O despacho do tribunal vai mais longe e considera que “a limitação cognitiva do arguido não é algo que lhe seja coercivamente imposto, mas, apenas, uma limitação da natureza do ser humano, potenciado por uma doença neurológica degenerativa”, enfatizando ainda que “não é o Tribunal que impõe qualquer limite ao direito de defesa do arguido, é o próprio arguido que autolimita as suas capacidades de defesa ao optar por não prestar declarações”.
Por via deste entendimento, e explicitando que a extinção da responsabilidade criminal ocorre - além da prescrição - nos casos de morte, amnistia, perdão genérico e indulto, o juiz-presidente resume que a “situação jurídica processual penal do arguido não se inscreve em nenhum dos casos” previstos no Código Penal.
O julgamento prossegue na sexta-feira, a partir das 09:30, no Juízo Central Criminal de Lisboa, após mais de um mês de interrupção, mas ainda sem as alegações finais que tinham sido marcadas pelo coletivo de juízes.
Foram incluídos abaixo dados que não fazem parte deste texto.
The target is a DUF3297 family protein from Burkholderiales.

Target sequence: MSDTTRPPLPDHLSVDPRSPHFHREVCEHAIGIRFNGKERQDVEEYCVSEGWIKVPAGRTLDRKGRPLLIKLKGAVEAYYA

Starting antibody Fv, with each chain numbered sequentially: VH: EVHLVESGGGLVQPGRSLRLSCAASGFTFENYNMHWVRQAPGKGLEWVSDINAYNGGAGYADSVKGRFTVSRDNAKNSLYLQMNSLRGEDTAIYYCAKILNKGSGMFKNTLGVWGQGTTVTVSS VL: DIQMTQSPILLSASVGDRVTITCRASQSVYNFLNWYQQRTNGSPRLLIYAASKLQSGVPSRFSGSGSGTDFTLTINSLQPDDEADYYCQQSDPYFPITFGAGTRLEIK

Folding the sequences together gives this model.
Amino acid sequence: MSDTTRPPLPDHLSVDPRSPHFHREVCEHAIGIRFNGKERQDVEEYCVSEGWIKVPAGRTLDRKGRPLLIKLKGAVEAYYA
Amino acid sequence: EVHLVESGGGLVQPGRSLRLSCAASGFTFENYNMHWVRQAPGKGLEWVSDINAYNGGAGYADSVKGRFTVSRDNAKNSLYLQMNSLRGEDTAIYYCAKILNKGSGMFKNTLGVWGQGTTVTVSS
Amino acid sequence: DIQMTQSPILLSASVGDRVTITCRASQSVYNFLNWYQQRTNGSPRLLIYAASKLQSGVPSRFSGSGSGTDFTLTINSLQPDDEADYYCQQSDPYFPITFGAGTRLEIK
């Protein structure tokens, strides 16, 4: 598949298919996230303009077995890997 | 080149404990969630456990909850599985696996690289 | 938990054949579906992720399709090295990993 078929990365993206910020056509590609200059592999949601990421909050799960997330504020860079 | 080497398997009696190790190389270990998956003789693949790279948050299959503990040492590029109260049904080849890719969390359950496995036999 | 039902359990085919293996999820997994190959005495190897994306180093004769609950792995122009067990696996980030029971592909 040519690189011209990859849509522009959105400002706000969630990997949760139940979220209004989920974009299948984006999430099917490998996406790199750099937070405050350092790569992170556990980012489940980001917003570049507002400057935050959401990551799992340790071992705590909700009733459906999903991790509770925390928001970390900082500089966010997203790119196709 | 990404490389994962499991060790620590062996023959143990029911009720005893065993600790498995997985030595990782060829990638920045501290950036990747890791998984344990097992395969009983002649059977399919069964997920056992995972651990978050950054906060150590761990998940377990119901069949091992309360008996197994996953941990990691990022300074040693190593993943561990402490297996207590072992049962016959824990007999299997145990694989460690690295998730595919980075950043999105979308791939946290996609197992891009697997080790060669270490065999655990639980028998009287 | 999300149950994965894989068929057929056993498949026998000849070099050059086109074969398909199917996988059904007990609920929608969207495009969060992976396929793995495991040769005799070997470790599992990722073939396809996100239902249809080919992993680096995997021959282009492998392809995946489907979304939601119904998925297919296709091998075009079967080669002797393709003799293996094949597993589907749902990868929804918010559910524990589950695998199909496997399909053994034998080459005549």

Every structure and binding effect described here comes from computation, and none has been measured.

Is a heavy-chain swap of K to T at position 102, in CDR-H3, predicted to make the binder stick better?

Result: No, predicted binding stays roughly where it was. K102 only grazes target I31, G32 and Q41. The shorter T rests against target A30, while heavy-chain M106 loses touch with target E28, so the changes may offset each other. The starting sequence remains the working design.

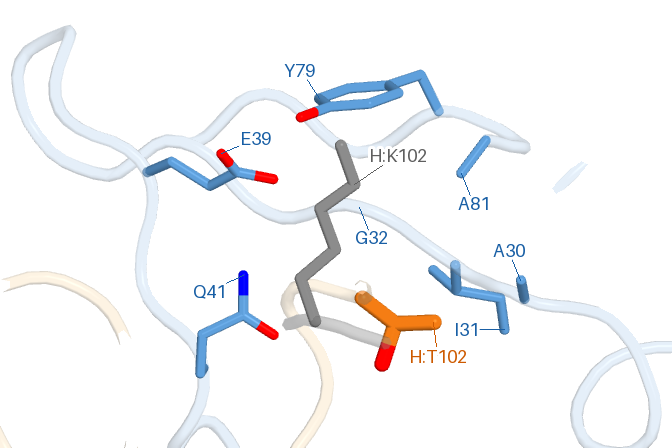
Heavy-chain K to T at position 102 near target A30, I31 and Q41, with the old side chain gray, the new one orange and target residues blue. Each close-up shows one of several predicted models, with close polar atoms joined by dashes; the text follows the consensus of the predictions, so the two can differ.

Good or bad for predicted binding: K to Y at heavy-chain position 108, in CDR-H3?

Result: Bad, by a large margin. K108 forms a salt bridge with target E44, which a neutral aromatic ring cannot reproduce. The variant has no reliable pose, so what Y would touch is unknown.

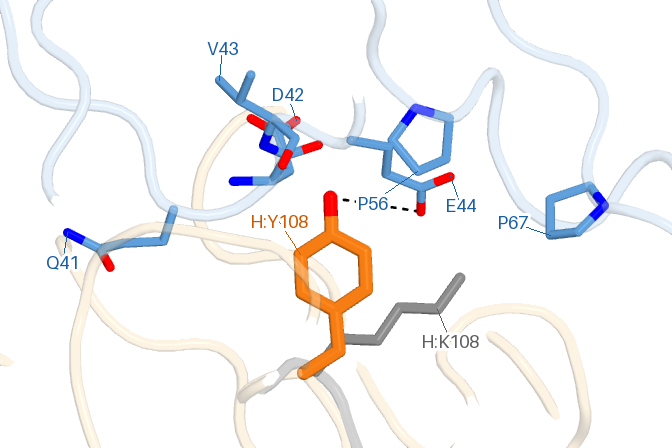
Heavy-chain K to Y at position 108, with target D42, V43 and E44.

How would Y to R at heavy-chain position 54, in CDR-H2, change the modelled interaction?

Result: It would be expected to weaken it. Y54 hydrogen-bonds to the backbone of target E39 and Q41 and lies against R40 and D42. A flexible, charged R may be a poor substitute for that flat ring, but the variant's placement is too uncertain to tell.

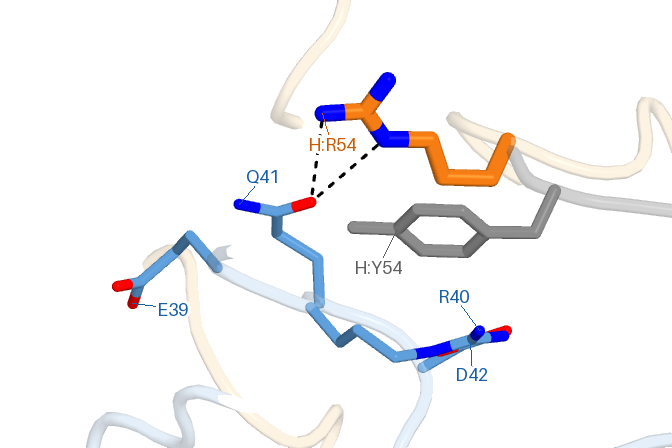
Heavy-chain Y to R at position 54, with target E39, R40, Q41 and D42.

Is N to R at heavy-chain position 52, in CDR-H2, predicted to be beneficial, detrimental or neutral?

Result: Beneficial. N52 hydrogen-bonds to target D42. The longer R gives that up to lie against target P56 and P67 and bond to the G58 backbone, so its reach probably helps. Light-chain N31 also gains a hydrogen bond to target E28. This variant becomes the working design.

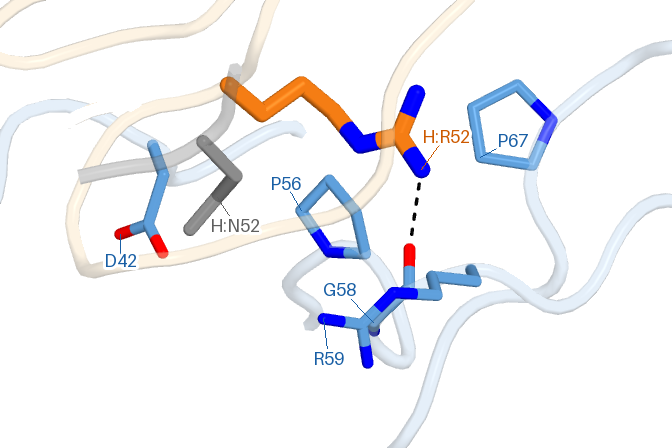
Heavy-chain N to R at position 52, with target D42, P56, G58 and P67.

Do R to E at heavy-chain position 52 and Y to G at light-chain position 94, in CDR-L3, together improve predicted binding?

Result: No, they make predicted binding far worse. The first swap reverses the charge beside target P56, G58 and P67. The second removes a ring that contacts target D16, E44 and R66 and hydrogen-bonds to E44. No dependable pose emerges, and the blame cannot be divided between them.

As alegações finais ficam pendentes, segundo confirmou o Juízo Central Criminal de Lisboa, uma vez que continuará a faltar ouvir Jean-Luc Schneider, uma das três testemunhas que estavam agendadas para este dia, além de Ricardo Gaspar Rosado de Carvalho e Alain Rukavina.
O ex-administrador da ESFIL e colaborador do GES responsável pela operacionalização de transferências da conta bancária da ES Enterprises na Banque Privée Espírito Santo pediu o envio de carta rogatória para a Suíça e a prestação do depoimento por videoconferência, uma situação que levou o juiz a assumir em despacho que “haverá que aguardar pela data designada para continuação da audiência de julgamento”.
Ricardo Salgado responde neste julgamento por três crimes de abuso de confiança, devido a transferências de mais de 10 milhões de euros no âmbito da Operação Marquês, do qual este processo foi separado.